Она оставила земли в надежных руках старшей дочери, а двух младших привезла ко двору. Одна из них, болезненная девушка лет четырнадцати, сидела, разинув рот, и смотрела на Монику, как на чудовище с рогами и копытами.

Веринхар, маркграф Вестфолла, прислал ко двору младшего брата. Юноша должен был стать монахом и, как полагалось, старательно записывал то, что говорила мать Моника.

Обычно наибольшую проблему представляли герцоги, сильнейшие из владык королевства.

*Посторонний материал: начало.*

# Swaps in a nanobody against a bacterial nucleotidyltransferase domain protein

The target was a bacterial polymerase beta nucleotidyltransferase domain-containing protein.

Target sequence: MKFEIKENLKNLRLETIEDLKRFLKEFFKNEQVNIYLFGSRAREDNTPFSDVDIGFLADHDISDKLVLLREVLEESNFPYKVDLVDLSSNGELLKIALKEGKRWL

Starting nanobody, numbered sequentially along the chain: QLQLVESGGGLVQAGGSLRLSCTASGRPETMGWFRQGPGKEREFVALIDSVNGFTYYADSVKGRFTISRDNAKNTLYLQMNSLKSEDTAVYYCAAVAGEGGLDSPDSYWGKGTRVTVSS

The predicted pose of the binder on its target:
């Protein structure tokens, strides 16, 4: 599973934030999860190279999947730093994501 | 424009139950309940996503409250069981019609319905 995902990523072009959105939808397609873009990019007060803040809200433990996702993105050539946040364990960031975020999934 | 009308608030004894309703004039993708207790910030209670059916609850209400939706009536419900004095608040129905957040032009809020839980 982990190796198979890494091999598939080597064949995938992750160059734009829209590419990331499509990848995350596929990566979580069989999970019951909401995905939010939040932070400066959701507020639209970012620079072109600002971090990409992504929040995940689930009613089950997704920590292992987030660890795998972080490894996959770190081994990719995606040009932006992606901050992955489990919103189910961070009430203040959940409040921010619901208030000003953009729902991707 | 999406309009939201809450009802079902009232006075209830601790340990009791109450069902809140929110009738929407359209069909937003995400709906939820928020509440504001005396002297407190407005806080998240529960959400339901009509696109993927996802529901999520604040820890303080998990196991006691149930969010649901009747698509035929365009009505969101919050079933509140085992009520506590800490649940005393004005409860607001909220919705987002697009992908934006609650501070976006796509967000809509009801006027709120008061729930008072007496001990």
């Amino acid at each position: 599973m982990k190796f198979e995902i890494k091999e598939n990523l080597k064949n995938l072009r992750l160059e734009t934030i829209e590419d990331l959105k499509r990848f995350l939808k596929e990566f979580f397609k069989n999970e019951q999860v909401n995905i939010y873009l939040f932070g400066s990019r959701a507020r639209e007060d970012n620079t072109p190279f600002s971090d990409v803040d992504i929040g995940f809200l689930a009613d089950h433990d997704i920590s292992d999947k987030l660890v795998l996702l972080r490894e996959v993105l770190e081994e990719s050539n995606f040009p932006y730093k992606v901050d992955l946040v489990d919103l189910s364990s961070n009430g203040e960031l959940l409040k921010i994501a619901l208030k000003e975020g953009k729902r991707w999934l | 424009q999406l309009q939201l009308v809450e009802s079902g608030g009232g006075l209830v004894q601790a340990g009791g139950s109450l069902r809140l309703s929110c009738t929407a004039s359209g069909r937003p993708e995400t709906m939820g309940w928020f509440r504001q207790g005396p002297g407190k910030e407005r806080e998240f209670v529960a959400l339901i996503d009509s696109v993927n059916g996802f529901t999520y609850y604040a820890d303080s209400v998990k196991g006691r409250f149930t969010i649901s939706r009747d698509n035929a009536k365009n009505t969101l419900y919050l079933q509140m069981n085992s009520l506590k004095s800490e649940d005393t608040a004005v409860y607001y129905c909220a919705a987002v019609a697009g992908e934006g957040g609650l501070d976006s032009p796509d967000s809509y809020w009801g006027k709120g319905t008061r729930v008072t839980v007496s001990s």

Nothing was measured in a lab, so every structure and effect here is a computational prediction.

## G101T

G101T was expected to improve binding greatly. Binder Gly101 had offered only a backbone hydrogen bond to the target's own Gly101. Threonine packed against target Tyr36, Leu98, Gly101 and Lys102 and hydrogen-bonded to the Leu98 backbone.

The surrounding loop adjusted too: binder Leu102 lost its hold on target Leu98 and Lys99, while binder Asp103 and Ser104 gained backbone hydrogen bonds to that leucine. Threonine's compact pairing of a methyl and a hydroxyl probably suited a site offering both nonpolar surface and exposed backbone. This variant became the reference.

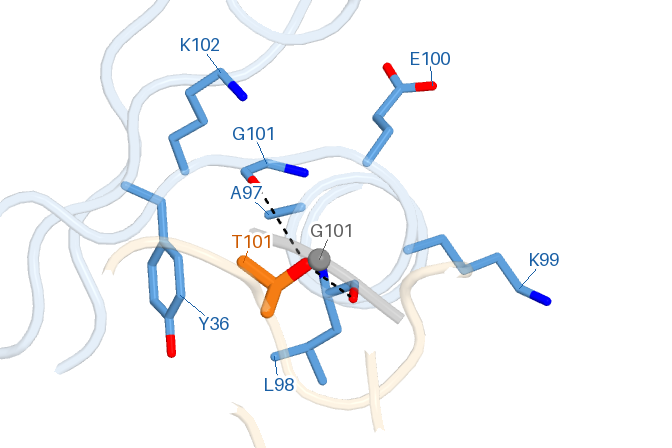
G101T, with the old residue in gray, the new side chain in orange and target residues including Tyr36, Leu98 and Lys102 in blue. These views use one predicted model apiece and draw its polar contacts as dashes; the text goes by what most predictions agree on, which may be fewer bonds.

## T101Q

Трое из них, чьи земли лежали в пределах прежнего королевства Вендар, оставались верны: герцоги Саонии, Фесса и Аварии. Всех их при дворе представляли либо дети, либо юные родственники. Но герцогства Варингии, Вейланда и Арконии раньше подчинялись варрийскому королю, и теперешняя их верность вендарцам оказалась сомнительной. Поэтому дочка Конрада Вейландского сидела и старательно выводила буквы под строгим надзором матушки Моники. А дочь Сабелы и Беренгара всего полгода назад вернулась к себе в Арконию.

Два месяца назад Родульф, герцог Варингии, забрал своего Эрчангера. И теперь эти постоянные слухи о новом восстании, которое замышляла Сабела…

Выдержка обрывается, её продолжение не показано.